[[ Source data, beginning ]]

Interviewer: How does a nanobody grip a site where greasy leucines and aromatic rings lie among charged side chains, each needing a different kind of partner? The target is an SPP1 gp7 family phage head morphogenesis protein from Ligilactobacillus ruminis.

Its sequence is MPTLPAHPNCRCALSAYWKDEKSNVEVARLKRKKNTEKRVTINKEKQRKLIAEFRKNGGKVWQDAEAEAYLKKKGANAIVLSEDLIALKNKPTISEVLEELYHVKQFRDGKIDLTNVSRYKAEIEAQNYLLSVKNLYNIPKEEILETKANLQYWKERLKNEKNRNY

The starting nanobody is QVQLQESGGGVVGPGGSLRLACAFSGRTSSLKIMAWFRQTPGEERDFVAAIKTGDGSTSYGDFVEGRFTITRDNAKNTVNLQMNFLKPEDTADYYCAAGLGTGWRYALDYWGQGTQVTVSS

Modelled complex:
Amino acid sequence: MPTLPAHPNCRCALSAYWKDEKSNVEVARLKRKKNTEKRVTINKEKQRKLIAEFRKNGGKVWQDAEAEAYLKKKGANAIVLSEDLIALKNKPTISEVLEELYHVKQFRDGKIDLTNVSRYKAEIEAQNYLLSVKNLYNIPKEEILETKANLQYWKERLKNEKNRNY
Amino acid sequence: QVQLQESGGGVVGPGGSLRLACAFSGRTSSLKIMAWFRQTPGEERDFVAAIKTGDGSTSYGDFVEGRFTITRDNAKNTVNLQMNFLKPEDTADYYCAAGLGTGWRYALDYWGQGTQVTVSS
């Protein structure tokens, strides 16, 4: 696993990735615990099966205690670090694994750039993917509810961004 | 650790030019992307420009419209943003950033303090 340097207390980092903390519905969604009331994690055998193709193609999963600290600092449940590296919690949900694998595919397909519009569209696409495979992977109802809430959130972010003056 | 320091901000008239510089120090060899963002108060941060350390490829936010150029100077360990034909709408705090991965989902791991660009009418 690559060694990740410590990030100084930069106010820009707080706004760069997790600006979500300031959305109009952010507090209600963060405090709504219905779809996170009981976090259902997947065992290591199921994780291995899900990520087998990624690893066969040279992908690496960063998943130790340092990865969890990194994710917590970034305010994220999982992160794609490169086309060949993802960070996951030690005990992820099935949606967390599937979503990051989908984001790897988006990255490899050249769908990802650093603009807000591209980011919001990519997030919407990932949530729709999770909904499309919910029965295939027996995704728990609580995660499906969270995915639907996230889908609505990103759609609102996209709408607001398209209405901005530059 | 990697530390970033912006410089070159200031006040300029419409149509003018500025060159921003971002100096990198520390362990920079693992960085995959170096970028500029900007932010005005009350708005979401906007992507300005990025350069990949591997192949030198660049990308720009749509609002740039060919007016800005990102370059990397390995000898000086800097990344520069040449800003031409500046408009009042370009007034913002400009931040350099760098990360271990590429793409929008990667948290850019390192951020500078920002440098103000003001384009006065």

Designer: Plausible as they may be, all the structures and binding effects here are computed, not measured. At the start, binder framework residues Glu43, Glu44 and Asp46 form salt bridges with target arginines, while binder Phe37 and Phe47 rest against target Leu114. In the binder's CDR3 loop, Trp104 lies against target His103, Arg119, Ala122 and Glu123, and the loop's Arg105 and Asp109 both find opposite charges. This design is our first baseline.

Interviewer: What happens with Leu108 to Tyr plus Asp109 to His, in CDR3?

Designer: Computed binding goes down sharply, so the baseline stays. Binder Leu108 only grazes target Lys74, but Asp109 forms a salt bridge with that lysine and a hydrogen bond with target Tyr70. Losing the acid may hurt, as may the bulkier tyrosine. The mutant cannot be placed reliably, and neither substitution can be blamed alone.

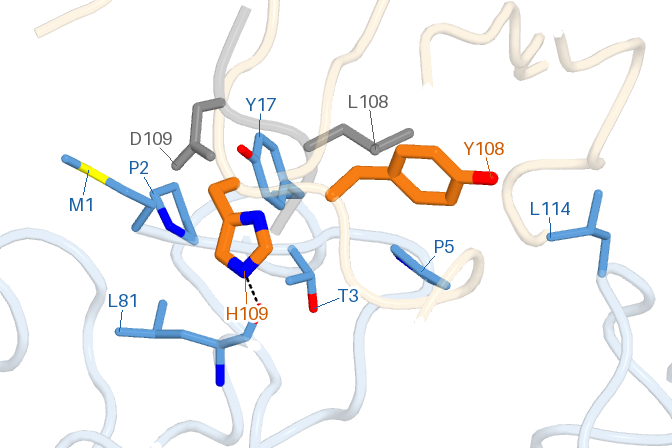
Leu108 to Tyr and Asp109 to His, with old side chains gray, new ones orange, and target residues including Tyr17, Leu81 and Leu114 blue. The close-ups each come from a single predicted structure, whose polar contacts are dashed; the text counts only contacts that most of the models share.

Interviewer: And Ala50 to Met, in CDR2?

[[ Source data, end ]]

◆ **Requirement**
Copy every line of the data exactly as written, excluding the pictures.

◆ **Output of the exercise**
Interviewer: How does a nanobody grip a site where greasy leucines and aromatic rings lie among charged side chains, each needing a different kind of partner? The target is an SPP1 gp7 family phage head morphogenesis protein from Ligilactobacillus ruminis.

Its sequence is MPTLPAHPNCRCALSAYWKDEKSNVEVARLKRKKNTEKRVTINKEKQRKLIAEFRKNGGKVWQDAEAEAYLKKKGANAIVLSEDLIALKNKPTISEVLEELYHVKQFRDGKIDLTNVSRYKAEIEAQNYLLSVKNLYNIPKEEILETKANLQYWKERLKNEKNRNY

The starting nanobody is QVQLQESGGGVVGPGGSLRLACAFSGRTSSLKIMAWFRQTPGEERDFVAAIKTGDGSTSYGDFVEGRFTITRDNAKNTVNLQMNFLKPEDTADYYCAAGLGTGWRYALDYWGQGTQVTVSS

Modelled complex:
Amino acid sequence: MPTLPAHPNCRCALSAYWKDEKSNVEVARLKRKKNTEKRVTINKEKQRKLIAEFRKNGGKVWQDAEAEAYLKKKGANAIVLSEDLIALKNKPTISEVLEELYHVKQFRDGKIDLTNVSRYKAEIEAQNYLLSVKNLYNIPKEEILETKANLQYWKERLKNEKNRNY
Amino acid sequence: QVQLQESGGGVVGPGGSLRLACAFSGRTSSLKIMAWFRQTPGEERDFVAAIKTGDGSTSYGDFVEGRFTITRDNAKNTVNLQMNFLKPEDTADYYCAAGLGTGWRYALDYWGQGTQVTVSS
């Protein structure tokens, strides 16, 4: 696993990735615990099966205690670090694994750039993917509810961004 | 650790030019992307420009419209943003950033303090 340097207390980092903390519905969604009331994690055998193709193609999963600290600092449940590296919690949900694998595919397909519009569209696409495979992977109802809430959130972010003056 | 320091901000008239510089120090060899963002108060941060350390490829936010150029100077360990034909709408705090991965989902791991660009009418 690559060694990740410590990030100084930069106010820009707080706004760069997790600006979500300031959305109009952010507090209600963060405090709504219905779809996170009981976090259902997947065992290591199921994780291995899900990520087998990624690893066969040279992908690496960063998943130790340092990865969890990194994710917590970034305010994220999982992160794609490169086309060949993802960070996951030690005990992820099935949606967390599937979503990051989908984001790897988006990255490899050249769908990802650093603009807000591209980011919001990519997030919407990932949530729709999770909904499309919910029965295939027996995704728990609580995660499906969270995915639907996230889908609505990103759609609102996209709408607001398209209405901005530059 | 990697530390970033912006410089070159200031006040300029419409149509003018500025060159921003971002100096990198520390362990920079693992960085995959170096970028500029900007932010005005009350708005979401906007992507300005990025350069990949591997192949030198660049990308720009749509609002740039060919007016800005990102370059990397390995000898000086800097990344520069040449800003031409500046408009009042370009007034913002400009931040350099760098990360271990590429793409929008990667948290850019390192951020500078920002440098103000003001384009006065």

Designer: Plausible as they may be, all the structures and binding effects here are computed, not measured. At the start, binder framework residues Glu43, Glu44 and Asp46 form salt bridges with target arginines, while binder Phe37 and Phe47 rest against target Leu114. In the binder's CDR3 loop, Trp104 lies against target His103, Arg119, Ala122 and Glu123, and the loop's Arg105 and Asp109 both find opposite charges. This design is our first baseline.

Interviewer: What happens with Leu108 to Tyr plus Asp109 to His, in CDR3?

Designer: Computed binding goes down sharply, so the baseline stays. Binder Leu108 only grazes target Lys74, but Asp109 forms a salt bridge with that lysine and a hydrogen bond with target Tyr70. Losing the acid may hurt, as may the bulkier tyrosine. The mutant cannot be placed reliably, and neither substitution can be blamed alone.

Leu108 to Tyr and Asp109 to His, with old side chains gray, new ones orange, and target residues including Tyr17, Leu81 and Leu114 blue. The close-ups each come from a single predicted structure, whose polar contacts are dashed; the text counts only contacts that most of the models share.

Interviewer: And Ala50 to Met, in CDR2?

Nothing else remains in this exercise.